Think about a brand personality, he’s meeting the customer 5 times in a day. During breakfast, in the train, office water cooler, train again and in the bed. He/she can’t come across as salesy. Nobody likes to meet a person who talks sales 5 time in a day! Marketers adapted to this brilliantly as well. Subtle messaging, 5 times across different touchpoints and platforms, the end result is not a direct push, rather a place in the consideration set of the TG when she/he decides to buy the brand’s product tomorrow.
This is also why third party content, influencers, publishers are so over the moon today. The key is integration. The end objective is sub-conscious warming up to the brand. In that context, what the brand owns in terms of media is absolutely irrelevant.

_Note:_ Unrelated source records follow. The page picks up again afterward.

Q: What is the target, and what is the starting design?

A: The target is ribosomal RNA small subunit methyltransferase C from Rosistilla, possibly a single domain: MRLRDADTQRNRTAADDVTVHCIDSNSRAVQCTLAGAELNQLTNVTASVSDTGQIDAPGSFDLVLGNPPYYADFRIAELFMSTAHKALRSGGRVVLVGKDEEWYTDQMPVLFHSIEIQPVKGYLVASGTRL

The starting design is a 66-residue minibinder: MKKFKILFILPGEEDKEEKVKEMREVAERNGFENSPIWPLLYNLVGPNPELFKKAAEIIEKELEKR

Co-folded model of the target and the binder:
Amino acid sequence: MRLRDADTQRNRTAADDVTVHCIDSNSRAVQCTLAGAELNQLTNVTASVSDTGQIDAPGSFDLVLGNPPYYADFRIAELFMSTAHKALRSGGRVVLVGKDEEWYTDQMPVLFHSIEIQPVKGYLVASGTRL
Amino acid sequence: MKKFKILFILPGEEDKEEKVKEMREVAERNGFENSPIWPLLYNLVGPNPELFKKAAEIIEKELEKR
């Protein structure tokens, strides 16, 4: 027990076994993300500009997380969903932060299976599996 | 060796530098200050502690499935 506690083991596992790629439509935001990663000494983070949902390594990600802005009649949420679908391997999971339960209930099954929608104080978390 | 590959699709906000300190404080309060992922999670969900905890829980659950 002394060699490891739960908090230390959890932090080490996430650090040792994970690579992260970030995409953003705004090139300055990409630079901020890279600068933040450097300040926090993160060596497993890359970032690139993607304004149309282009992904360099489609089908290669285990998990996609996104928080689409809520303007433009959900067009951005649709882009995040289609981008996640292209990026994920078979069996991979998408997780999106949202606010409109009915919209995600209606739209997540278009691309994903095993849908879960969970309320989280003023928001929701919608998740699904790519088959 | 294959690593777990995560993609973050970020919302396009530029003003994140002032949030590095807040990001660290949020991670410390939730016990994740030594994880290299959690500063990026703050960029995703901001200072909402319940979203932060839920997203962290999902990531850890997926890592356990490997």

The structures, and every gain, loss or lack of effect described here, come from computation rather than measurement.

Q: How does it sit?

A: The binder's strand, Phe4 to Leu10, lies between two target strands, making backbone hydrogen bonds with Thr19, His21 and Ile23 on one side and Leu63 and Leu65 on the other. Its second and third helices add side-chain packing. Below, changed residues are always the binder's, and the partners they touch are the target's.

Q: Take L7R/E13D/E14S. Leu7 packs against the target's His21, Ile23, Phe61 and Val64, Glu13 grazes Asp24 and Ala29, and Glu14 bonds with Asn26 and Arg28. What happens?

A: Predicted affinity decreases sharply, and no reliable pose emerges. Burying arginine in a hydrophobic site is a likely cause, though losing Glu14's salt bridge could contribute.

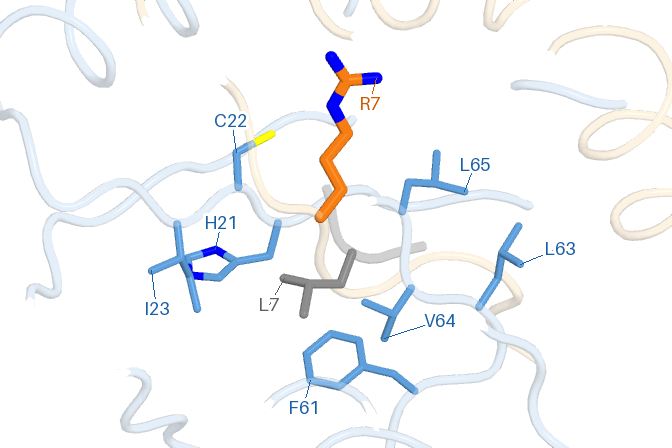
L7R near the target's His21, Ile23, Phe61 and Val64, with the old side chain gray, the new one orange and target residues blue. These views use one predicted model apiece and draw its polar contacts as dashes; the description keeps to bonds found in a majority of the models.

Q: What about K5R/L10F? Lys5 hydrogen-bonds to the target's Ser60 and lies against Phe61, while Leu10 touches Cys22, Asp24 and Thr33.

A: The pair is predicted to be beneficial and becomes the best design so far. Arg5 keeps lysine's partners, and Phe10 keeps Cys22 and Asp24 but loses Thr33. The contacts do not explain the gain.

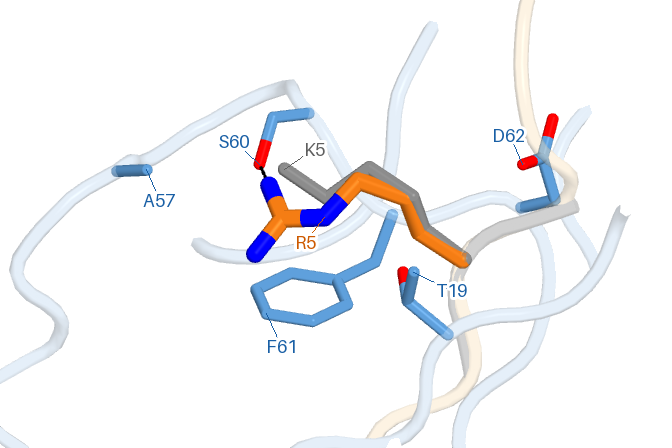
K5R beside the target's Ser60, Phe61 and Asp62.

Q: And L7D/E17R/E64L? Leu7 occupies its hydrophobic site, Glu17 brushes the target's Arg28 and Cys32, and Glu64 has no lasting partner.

The brand is in the business of selling products, not owning its communication! So owning or not owning, if it sells, that’s perhaps a good strategy.
Social reach will go down. Across all platforms, but that’s okay and natural. When a customer is exposed to the brand 5 times across 5 different touchpoints, somewhere a fatigue will kick in. Basic law of marginal utility. The only way to balance it and have some attention left of the TG to stick around the platform and notice a brand’s message, is to have less of it. Sounds counter-intuitive but that’s true everywhere.

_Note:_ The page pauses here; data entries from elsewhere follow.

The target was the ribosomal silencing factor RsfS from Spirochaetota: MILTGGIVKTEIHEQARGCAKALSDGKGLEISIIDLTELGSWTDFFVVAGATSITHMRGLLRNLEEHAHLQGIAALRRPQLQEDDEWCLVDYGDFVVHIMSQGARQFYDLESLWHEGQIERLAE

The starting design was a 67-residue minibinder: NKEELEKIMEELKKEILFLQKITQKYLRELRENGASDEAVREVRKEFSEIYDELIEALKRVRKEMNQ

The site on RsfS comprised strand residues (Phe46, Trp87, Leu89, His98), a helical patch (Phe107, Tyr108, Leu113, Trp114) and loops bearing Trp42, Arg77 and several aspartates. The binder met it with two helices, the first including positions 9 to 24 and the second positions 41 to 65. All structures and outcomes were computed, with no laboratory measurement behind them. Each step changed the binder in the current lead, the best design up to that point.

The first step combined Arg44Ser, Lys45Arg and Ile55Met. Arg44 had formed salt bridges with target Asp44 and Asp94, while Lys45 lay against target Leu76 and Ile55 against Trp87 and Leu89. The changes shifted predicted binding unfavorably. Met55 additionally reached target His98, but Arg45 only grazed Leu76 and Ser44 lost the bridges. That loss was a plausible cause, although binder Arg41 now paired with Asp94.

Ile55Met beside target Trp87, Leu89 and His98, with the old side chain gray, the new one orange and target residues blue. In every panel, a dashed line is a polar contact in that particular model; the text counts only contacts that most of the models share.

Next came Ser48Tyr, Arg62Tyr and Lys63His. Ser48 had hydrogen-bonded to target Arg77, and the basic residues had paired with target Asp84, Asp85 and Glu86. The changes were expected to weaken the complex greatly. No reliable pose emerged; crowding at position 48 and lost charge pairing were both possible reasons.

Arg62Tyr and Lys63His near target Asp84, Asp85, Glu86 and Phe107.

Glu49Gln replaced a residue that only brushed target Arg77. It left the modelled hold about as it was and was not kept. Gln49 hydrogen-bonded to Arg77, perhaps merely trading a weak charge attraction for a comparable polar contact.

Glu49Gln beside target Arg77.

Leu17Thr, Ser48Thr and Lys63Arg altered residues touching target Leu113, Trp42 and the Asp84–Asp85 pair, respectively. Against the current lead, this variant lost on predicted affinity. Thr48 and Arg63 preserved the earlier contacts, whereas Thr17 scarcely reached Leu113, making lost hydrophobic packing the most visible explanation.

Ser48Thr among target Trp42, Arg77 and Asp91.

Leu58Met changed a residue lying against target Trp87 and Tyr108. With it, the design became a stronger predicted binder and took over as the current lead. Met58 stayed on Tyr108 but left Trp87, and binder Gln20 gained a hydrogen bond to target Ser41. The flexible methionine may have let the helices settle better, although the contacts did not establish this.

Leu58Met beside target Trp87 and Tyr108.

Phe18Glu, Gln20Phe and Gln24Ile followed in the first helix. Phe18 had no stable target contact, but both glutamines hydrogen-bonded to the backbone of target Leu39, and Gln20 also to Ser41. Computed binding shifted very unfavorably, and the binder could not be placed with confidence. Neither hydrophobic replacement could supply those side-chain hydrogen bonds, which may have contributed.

That’s why farmers burn crops if the yield is unexpectedly high. To keep the market rates high and margins stable. For the digital first brands, it’ll not affect much because they have been prepared for this and have already moved towards content creation as a key activity throughout the marketing cycle. But for traditional giants and mom-&-pop shops, it will become difficult because of two reasons, firstly, the senior management is neither aware of how digital as a whole works and nor trustful of the rapidly changing dynamics/rules/algorithms of social media (read Facebook, primarily).
Secondly, they don’t have a dedicated budget at scale to continuously create engaging content. The business of publishers is expected to rise, if they ride this chaos smartly and change their business models from niche & expensive to scale & cheap. In terms of agencies, social performance metrics should ideally move from followers, reach etc. to engagement rate or engagement per mille.

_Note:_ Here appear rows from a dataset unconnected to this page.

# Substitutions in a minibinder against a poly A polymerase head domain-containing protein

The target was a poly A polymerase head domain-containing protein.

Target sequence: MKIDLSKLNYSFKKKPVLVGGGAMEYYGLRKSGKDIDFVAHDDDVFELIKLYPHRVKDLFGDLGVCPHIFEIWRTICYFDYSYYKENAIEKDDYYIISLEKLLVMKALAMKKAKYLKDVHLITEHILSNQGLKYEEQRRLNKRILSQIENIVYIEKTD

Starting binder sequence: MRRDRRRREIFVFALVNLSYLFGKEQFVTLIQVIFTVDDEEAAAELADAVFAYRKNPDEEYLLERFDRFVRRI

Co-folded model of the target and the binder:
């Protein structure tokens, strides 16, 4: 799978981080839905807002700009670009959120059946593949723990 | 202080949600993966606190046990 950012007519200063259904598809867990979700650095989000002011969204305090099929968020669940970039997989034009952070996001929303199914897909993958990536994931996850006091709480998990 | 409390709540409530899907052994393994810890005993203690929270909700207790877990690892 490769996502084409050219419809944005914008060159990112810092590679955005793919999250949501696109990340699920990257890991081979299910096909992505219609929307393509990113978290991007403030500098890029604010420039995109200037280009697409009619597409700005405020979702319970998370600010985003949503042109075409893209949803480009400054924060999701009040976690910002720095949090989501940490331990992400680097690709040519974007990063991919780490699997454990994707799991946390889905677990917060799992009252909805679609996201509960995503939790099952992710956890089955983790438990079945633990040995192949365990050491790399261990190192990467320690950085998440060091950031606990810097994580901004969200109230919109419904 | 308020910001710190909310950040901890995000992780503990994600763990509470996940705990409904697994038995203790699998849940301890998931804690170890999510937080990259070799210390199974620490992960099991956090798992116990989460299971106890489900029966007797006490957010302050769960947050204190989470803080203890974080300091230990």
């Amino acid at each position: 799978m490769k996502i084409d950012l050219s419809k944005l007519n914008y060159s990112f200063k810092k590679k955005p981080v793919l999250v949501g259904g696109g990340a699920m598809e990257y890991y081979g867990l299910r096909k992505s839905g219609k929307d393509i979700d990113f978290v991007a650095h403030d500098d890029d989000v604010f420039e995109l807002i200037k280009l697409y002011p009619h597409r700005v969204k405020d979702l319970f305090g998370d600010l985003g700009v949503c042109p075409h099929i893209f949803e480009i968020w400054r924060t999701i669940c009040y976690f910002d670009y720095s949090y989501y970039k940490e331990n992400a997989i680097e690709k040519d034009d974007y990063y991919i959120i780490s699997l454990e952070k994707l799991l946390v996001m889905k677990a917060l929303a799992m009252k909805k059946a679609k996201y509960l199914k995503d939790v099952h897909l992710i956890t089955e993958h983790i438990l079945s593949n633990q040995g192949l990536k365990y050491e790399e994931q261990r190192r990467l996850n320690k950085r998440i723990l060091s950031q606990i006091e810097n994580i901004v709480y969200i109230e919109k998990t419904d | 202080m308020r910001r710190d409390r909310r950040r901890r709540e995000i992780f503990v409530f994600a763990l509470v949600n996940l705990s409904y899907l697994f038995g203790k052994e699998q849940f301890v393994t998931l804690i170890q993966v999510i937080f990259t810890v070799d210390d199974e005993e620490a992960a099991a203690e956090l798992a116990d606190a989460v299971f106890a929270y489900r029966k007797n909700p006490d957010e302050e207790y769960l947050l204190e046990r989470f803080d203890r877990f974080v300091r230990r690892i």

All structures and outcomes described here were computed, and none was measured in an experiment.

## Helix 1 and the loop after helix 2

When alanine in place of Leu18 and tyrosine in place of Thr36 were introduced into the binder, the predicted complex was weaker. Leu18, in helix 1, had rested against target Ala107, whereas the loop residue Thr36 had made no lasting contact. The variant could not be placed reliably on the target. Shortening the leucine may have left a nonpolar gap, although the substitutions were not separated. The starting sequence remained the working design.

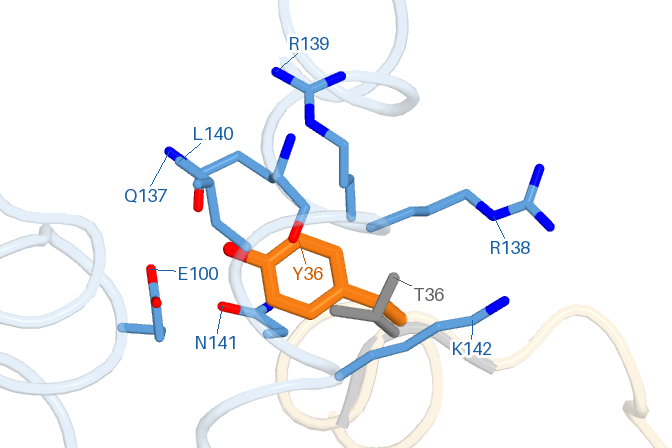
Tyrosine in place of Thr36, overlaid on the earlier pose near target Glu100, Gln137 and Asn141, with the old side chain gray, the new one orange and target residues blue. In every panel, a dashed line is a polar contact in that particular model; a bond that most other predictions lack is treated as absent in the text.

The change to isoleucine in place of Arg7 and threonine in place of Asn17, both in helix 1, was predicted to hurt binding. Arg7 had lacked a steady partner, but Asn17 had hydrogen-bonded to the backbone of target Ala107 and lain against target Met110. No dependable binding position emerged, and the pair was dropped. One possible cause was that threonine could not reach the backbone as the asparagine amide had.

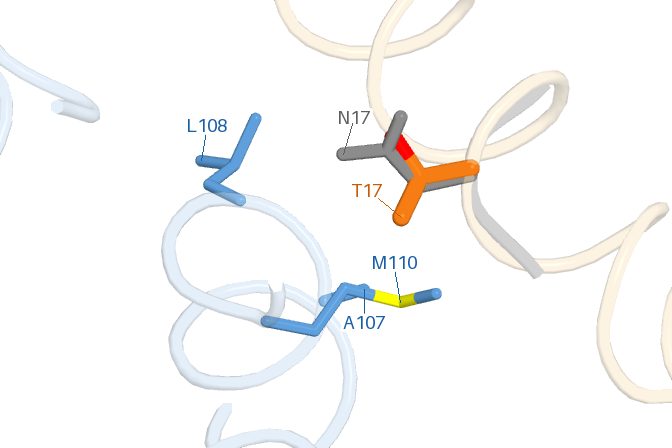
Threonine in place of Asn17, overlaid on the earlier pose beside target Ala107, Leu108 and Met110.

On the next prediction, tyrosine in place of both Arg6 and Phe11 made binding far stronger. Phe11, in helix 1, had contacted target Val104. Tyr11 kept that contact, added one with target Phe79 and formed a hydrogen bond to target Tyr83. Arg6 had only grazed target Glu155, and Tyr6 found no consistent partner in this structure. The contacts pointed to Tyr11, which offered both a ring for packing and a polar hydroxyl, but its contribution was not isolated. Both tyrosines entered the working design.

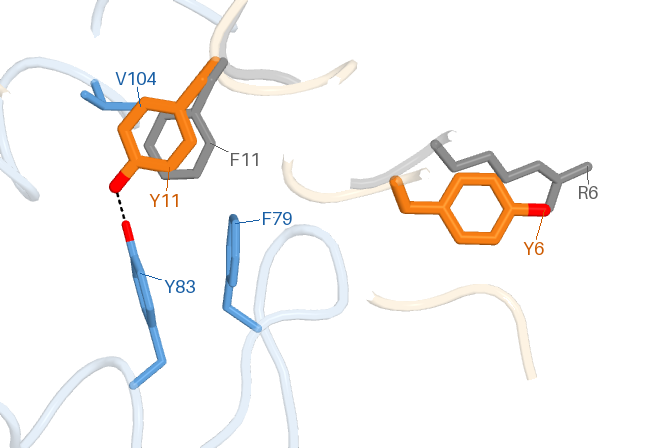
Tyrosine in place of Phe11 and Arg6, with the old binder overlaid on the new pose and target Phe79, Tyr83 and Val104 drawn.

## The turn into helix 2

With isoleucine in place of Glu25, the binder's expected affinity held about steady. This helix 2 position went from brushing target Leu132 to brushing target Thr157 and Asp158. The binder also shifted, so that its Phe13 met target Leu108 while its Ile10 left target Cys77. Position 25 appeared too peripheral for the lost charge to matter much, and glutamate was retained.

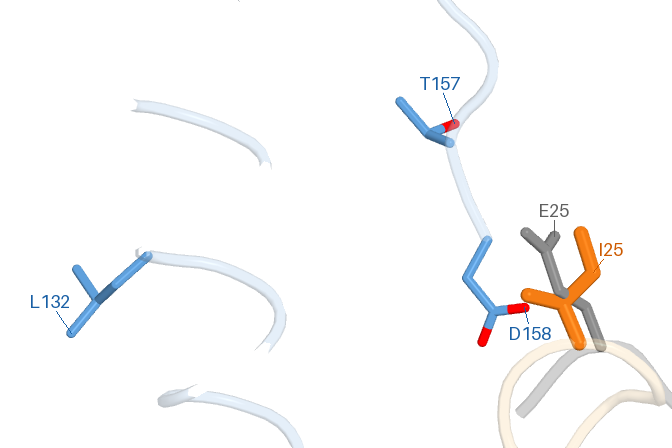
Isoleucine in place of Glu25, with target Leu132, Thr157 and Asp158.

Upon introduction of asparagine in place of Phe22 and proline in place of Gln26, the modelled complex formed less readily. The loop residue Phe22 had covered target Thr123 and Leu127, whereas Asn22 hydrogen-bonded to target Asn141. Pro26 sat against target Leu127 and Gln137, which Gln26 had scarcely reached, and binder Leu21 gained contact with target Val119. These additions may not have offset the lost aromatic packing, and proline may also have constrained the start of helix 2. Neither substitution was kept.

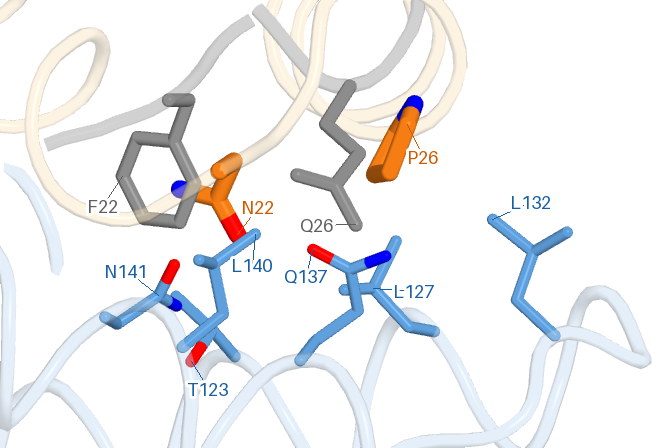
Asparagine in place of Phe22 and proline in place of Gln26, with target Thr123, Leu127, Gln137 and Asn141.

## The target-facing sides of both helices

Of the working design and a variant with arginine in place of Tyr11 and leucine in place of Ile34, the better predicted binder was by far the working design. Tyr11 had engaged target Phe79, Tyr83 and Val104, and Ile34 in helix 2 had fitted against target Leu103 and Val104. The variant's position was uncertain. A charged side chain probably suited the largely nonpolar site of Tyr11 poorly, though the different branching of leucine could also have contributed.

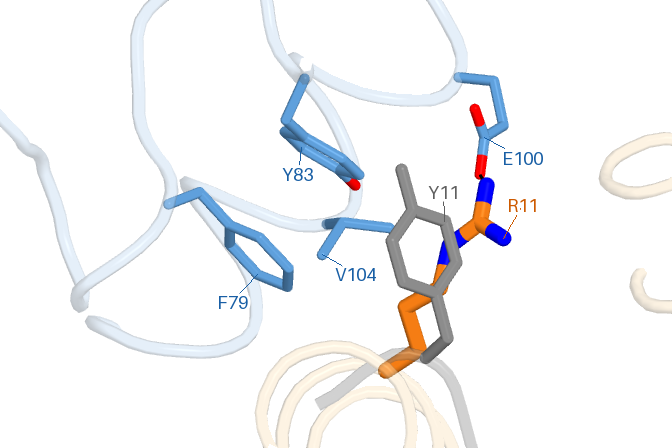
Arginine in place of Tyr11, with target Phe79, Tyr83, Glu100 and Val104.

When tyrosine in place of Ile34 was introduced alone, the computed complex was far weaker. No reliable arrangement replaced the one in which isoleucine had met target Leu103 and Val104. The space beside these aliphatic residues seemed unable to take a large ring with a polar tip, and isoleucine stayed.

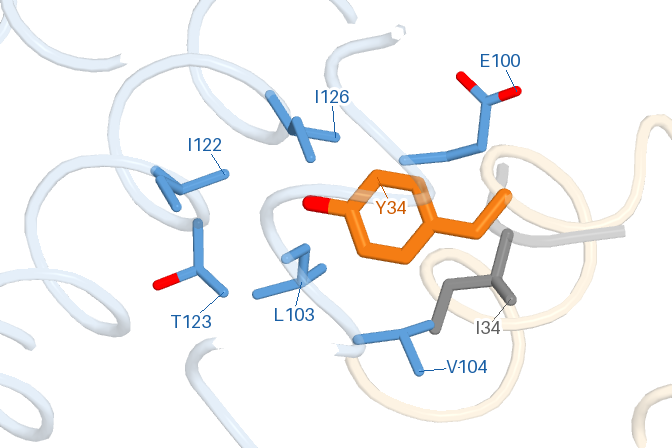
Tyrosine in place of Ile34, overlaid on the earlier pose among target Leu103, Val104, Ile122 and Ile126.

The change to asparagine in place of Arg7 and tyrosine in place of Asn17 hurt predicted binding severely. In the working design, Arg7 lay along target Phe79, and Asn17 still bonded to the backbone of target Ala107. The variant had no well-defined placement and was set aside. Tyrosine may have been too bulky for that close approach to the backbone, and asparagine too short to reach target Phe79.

Overall good, it’ll take out the bad blood out of the agency business, people who are running social media agencies by using obsolete practices like fake profiles, promoting substandard content to show numbers to clients, will be gradually phased out.
Coming to Facebook, as a company it has more command on digital marketing than any other single company in the history of marketing and advertising. The way it is moving with its algorithms, brands will become secondary to their customers (read ‘users’ of Facebook). But in a way, that has always been the central canon of great marketing and advertising.
Even the classical 4Ps are mere 4 corners of a rectangle to make sure the customer at the centre is the focus. The concept of a brand ‘owning’ anything is also a thing of the past in my opinion. Attention times are short, the customer doesn’t care about individual pieces of communication as they used to in traditional advertising days. All that is subconsciously retained is a sense that a brand is keeping her/his (the consumer’s) needs, feelings, aspirations at the centre of it or not.
So it matters less whether a brand owns anything or not. Primarily why publisher content is on the rise. Uber doesn’t own any car, neither does the passenger riding it, yet the transaction is profitable and business happens! This is a trend across industries, social media is just growing up now.
Digital will keep evolving. And brands & brand custodians who are not afraid of evolution have nothing to fear. Exciting times ahead!